Lei de Licitações

Apesar da previsão expressa na Lei de Licitações, os processos administrativos de contratação ou de aquisição pelo poder público, na modalidade de dispensa de licitação, com frequência geram denúncias ao Ministério Público. No Brasil criou-se a equivocada mentalidade de que a dispensa de licitação seria um sinônimo de fraude ao erário. Assim, é grande o número de processos judiciais que, após tramitar durante muitos anos e em diferentes instâncias, terminam por apenas atestar a regularidade da dispensa adotada. O problema é que o preço pago pelo gestor público é muito alto, pois seu nome é estampado em manchetes de jornal, tendo que, durante anos, defender-se das acusações. Mas a Justiça já está alerta e mais rigorosa na análise das acusações. Não se pode perder do foco que o objetivo da Lei de Licitações é atender ao interesse público, mesmo que isto se dê, justamente, através de uma contratação direta.

Divulgação/ND

“Muitos órgãos de fiscalização tem partido do pressuposto de que toda e qualquer dispensa de licitação é ilícita. É preciso mais razoabilidade, pois muitas vezes a dispensa melhor atende ao interesse público.”
Marcelo Harger, advogado

Intenção
Está se solidificando o entendimento no STJ (Superior Tribunal de Justiça) de que a ausência de fraude e de prejuízo ao erário público descaracterizam a ilicitude do ato de dispensa da licitação. E este posicionamento serve como parâmetro para os tribunais dos estados. Na análise de cada caso concreto, a Justiça está se debruçando sobre a intenção do agente público ao optar pela modalidade de dispensa. Se os preços praticados obedeceram à média de mercado, e se não houver a prova de que o agente visava obter benefício pessoal, não se caracteriza o crime. Outro aspecto importante é a observância de todos os requisitos da Lei de Licitações, em especial da realização de parecer jurídico pela procuradoria sobre a viabilidade da contratação na modalidade de dispensa.

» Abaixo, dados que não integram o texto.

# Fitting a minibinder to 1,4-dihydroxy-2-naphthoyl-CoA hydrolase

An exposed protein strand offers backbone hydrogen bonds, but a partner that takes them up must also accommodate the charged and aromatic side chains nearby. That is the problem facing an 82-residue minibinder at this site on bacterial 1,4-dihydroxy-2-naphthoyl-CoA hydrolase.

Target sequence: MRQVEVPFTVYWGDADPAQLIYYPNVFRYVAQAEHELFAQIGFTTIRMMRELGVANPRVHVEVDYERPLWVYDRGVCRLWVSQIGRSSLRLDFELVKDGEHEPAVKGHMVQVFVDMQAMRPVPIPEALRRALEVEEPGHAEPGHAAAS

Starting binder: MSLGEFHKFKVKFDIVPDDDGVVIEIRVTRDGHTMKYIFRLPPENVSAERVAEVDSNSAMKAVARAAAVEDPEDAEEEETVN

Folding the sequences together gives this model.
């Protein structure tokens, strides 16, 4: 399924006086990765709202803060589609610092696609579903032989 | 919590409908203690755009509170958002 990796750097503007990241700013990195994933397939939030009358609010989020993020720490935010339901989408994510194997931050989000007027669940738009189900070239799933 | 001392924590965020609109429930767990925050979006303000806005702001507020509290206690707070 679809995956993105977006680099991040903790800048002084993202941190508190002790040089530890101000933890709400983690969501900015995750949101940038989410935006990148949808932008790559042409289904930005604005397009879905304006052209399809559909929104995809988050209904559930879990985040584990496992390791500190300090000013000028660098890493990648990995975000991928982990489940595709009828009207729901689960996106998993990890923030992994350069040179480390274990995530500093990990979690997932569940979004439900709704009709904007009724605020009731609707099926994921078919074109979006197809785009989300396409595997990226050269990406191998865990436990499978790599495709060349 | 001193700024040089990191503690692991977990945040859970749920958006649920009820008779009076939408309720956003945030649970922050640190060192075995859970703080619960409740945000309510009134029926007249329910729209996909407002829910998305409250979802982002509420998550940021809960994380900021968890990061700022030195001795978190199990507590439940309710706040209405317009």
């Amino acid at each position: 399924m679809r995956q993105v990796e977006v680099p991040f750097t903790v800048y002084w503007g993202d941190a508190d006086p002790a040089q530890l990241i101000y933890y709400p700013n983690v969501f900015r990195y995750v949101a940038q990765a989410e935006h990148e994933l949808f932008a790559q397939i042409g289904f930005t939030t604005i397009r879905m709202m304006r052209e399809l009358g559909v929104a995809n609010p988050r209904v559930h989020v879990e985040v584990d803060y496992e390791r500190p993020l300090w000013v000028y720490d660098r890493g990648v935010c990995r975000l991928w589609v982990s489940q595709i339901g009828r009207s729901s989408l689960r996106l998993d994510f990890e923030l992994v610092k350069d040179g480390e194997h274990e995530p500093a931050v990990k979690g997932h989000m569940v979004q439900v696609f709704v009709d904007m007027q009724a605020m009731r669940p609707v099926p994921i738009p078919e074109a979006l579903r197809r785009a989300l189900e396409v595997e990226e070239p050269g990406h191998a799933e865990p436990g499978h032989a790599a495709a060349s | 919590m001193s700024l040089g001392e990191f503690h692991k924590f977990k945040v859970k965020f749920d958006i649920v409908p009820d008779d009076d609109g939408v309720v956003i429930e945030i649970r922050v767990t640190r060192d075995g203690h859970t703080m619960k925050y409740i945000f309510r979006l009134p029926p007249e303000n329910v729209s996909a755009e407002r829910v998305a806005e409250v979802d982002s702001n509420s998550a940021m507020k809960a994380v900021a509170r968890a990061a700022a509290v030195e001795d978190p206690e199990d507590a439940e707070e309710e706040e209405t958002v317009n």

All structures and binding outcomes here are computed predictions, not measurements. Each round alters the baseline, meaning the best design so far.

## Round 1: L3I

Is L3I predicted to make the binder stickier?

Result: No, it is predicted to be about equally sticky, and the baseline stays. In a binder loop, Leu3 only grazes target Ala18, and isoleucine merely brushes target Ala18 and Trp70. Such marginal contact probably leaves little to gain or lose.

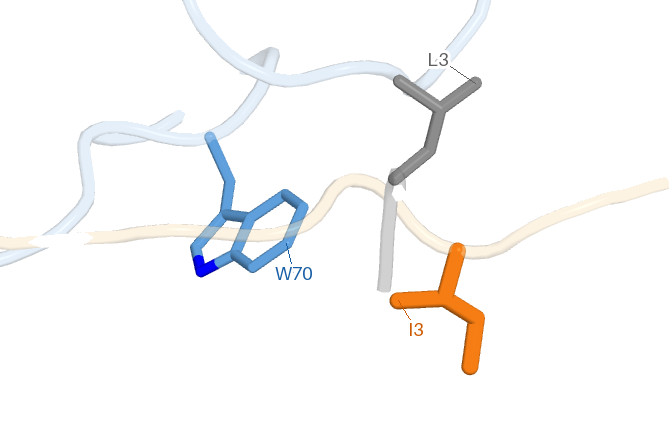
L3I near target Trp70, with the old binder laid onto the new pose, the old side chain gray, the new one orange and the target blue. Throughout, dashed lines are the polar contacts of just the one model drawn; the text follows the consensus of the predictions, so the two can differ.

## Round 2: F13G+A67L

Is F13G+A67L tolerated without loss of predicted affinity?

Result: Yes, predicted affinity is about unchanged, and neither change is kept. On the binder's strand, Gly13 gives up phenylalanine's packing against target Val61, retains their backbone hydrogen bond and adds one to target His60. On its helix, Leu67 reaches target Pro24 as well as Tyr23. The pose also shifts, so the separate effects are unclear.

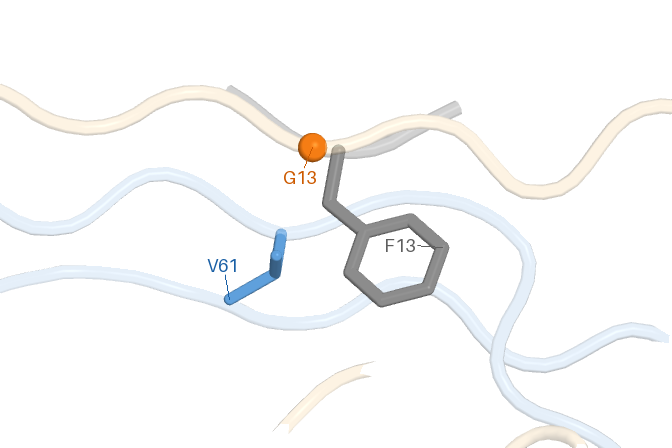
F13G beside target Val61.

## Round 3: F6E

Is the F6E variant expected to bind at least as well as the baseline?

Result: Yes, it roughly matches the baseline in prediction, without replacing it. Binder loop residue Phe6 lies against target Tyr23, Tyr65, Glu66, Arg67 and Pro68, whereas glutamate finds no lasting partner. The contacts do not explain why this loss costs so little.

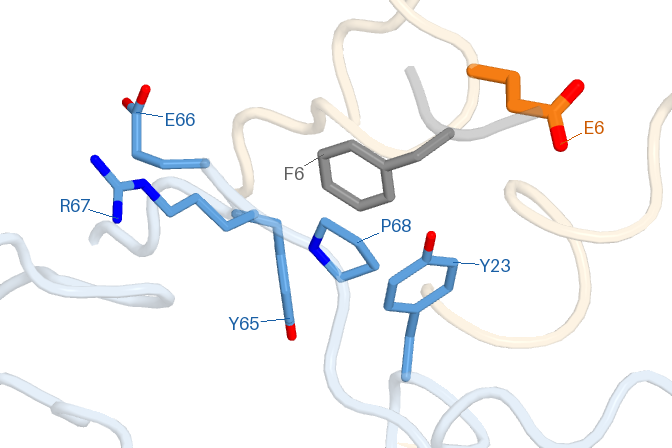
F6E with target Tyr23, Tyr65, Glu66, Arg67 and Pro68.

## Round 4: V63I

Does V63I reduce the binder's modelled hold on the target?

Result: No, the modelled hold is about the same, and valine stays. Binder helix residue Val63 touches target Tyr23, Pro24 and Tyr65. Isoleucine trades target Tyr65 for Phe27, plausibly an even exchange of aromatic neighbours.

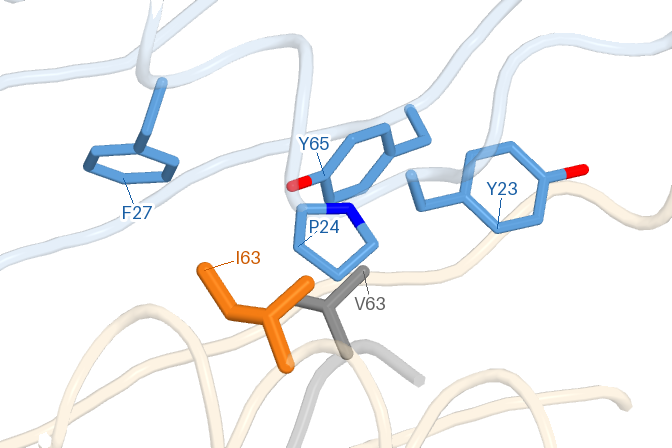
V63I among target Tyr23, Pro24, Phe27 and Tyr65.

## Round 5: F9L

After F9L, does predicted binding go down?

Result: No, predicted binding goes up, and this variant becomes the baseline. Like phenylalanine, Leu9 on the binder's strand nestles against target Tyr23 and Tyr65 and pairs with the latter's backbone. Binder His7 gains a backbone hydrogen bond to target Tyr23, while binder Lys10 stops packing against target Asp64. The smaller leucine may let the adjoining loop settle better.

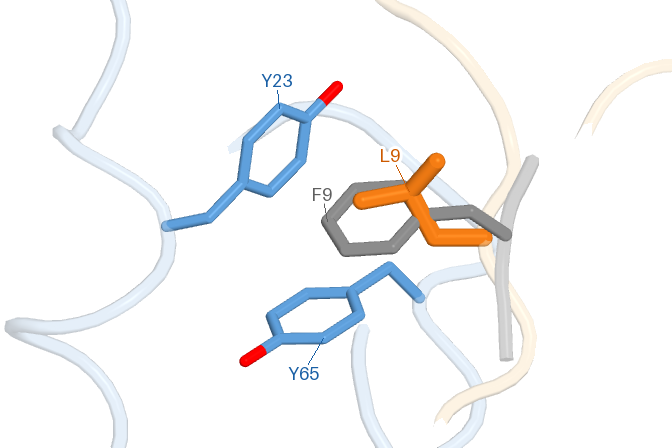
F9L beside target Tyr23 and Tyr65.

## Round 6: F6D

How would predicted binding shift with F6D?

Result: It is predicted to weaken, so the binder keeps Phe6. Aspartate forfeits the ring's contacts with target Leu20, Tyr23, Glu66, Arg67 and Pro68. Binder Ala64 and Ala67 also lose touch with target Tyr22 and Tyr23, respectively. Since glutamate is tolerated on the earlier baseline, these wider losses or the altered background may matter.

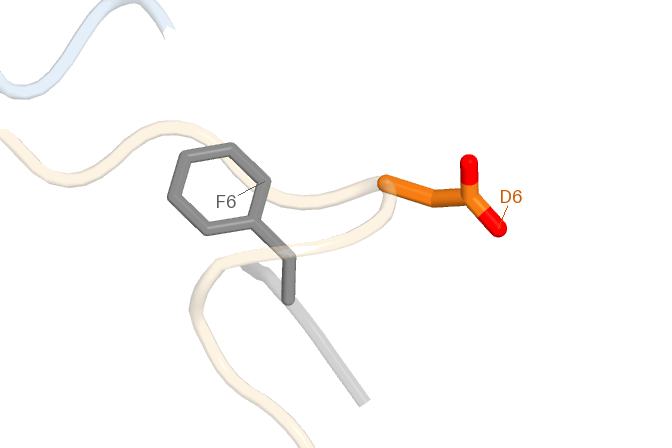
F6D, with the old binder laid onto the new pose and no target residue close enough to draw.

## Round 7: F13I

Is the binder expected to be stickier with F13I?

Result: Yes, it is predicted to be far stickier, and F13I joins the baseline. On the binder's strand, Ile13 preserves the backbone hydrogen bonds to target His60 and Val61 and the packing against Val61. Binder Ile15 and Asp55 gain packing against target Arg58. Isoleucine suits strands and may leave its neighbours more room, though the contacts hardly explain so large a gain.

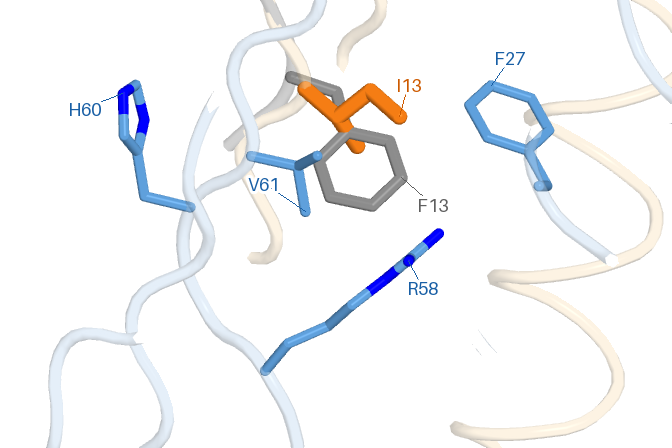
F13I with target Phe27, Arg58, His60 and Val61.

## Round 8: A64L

Se estiverem preenchidos estes requisitos, não há que se falar em ilegalidade.

Absolvição
O prefeito e o procurador geral do município respondiam a uma ação criminal, sob a acusação de que teriam cometido fraude à licitação, na contratação emergencial da construção de casas populares. A razão da denúncia foi o fato de que o processo se deu na modalidade de dispensa de licitação. Durante o processo ficou comprovado que os valores praticados no contrato não estavam superfaturados, respeitando a média do mercado, e que os serviços foram plenamente executados. Portanto, não houve qualquer prejuízo ao erário. De outro norte não havia prova de que os acusados teriam tido a intenção ou mesmo obtido alguma vantagem, revelando a ausência de dolo no agir. Com isso o STJ determinou o arquivamento da ação penal, absolvendo ambos e declarando a legalidade da contratação por dispensa de licitação.